Белая прокурорская «Нива» тряслась на ухабах, выворачивала на городскую улицу от ханкальской дороги. Водитель еще не набрал скорость, и Золотарев успел рассмотреть двух молодых людей у обочины. Один — высокий, в потертых джинсах; лицо серьезное, больше строгое: щеки впалые, глаза тревожные. Второй — простецкого вида, весь в пыли, под мышкой здоровенная видеокамера.

Высокий голосовал.

Золотарев не сразу разобрал, что это журналисты, — а когда понял, хотел привычно откинуться на сидении и подумать с удовольствием и даже со злорадством, что не достать им его, не замучить вопросами. Но вдруг, будто затмение на него нашло — приказал водителю остановиться. В зеркало прокурор видел, как парни, сорвавшись с места, побежали к машине.
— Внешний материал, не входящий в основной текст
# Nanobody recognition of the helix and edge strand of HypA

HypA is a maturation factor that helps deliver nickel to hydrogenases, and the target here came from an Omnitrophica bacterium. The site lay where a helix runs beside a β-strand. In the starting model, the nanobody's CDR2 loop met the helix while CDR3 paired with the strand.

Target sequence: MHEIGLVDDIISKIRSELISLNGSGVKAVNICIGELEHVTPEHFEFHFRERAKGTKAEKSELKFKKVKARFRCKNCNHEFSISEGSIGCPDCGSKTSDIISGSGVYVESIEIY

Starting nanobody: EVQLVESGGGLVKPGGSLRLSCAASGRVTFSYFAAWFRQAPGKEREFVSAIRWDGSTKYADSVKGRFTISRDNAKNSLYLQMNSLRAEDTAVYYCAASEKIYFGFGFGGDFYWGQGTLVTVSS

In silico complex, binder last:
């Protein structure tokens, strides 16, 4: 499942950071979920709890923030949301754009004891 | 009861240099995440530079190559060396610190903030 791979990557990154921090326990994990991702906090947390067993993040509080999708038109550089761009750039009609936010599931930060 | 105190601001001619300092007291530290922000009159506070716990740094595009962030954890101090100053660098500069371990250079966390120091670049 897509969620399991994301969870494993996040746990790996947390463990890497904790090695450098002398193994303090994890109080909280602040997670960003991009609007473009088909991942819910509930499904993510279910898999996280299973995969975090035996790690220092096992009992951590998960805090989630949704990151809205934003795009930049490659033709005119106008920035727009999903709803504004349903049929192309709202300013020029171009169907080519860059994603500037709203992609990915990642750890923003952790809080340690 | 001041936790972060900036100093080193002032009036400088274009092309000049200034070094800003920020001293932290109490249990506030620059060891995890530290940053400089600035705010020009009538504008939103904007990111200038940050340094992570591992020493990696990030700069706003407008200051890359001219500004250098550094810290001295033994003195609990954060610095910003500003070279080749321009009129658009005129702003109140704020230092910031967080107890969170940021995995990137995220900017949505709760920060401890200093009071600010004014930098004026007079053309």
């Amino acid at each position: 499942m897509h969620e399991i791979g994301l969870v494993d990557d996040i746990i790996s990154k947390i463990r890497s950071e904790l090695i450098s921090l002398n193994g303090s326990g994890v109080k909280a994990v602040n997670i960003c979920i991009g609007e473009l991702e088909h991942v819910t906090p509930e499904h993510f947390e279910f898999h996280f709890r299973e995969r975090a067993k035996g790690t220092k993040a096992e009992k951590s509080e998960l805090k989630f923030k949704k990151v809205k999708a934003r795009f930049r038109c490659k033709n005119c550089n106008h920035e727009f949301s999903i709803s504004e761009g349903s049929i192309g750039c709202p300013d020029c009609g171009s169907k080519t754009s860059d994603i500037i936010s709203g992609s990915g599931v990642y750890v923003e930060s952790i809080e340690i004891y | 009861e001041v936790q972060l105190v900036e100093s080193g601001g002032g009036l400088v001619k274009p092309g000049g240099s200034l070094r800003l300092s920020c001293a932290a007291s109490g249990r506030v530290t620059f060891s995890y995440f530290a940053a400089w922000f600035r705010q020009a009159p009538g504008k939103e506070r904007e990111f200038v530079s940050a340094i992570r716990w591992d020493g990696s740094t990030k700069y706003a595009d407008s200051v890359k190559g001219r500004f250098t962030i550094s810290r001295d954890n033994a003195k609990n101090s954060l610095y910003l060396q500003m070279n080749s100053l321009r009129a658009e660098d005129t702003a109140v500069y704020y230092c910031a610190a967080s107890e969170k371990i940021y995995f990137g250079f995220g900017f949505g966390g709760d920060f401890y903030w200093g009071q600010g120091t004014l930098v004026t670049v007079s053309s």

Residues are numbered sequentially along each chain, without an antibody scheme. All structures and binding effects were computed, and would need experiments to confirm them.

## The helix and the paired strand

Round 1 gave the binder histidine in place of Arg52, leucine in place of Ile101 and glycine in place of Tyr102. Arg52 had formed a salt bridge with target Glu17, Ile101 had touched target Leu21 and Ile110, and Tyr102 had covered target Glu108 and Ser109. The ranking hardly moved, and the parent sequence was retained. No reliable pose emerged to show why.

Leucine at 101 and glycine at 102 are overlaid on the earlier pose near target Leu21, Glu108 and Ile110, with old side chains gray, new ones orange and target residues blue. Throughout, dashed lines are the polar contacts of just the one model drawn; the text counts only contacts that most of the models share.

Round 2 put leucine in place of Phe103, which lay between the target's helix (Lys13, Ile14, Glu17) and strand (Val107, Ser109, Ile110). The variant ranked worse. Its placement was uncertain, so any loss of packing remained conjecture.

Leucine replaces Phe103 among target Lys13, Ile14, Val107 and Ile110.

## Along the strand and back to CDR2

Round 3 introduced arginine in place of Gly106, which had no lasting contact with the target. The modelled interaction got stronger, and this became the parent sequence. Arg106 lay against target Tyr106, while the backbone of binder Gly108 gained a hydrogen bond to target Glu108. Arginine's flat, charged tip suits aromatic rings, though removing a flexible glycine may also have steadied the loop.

— Нам до Грозного, до Ленинской комендатуры. Довезете? — срывающимся голосом спросил высокий, вцепился в ручку двери, будто прокурорская «Нива» была его последней надеждой.

Юрий Андреич указал кивком головы, чтобы садились назад.

Некоторое время ехали молча. На кочке подлетели, Юрий Андреич обернулся.

— Откуда?

— Из «Независимой», — бодро ответил высокий, оторвавшись от заляпанного грязью окна, — корреспонденты.

— Вижу. А что без пресс-службы, без охраны?

Засопел оператор, шмыгнул носом.

— Неделю просидели в Ханкале, ну там, где наш вагон, знаете? Ни одного репортажа. Никто не везет, только на офисиос, а нам надо отрабатывать, ну, то есть…

— Понятно, Москва крови требует.

Оператор примолк, подозрительно прищурился.

— А вы что, с ФСБ или прокуратуры?

— Угадал. Золотарев Юрий Андреевич, прокурор Грозного. С кем имею честь?

Оператор пихнул высокого в бок.

— Я ж говорю наши. Пестиков я, Олег, а это кор… Вязенкин Григорий. Да вы не волнуйтесь, мы ничего такого фнимать не собираемся. Посмотреть. В Ленинке комендант… Я его с Шатоя знаю с двухтысячного. В горной комендатуре ждали погоду… «вертушку». Нормальный мужик. Колмогоров Евгений Борифыч.

Не сдержался Золотарев.

— Паршивая у вас работа, гнилая, лезете везде, лезете… — прокурор не нашел еще что сказать. Зашумела рация.

— Закон на связи.

На заднем сидении притихли. Рация хрипела чьим-то встревоженным голосом:

— На пересечении улиц … обнаружен труп женщины. Огнестрельное… затылочной области. Сообщил Роща. Нашли во время спецуры. Выдвигаюсь с группой.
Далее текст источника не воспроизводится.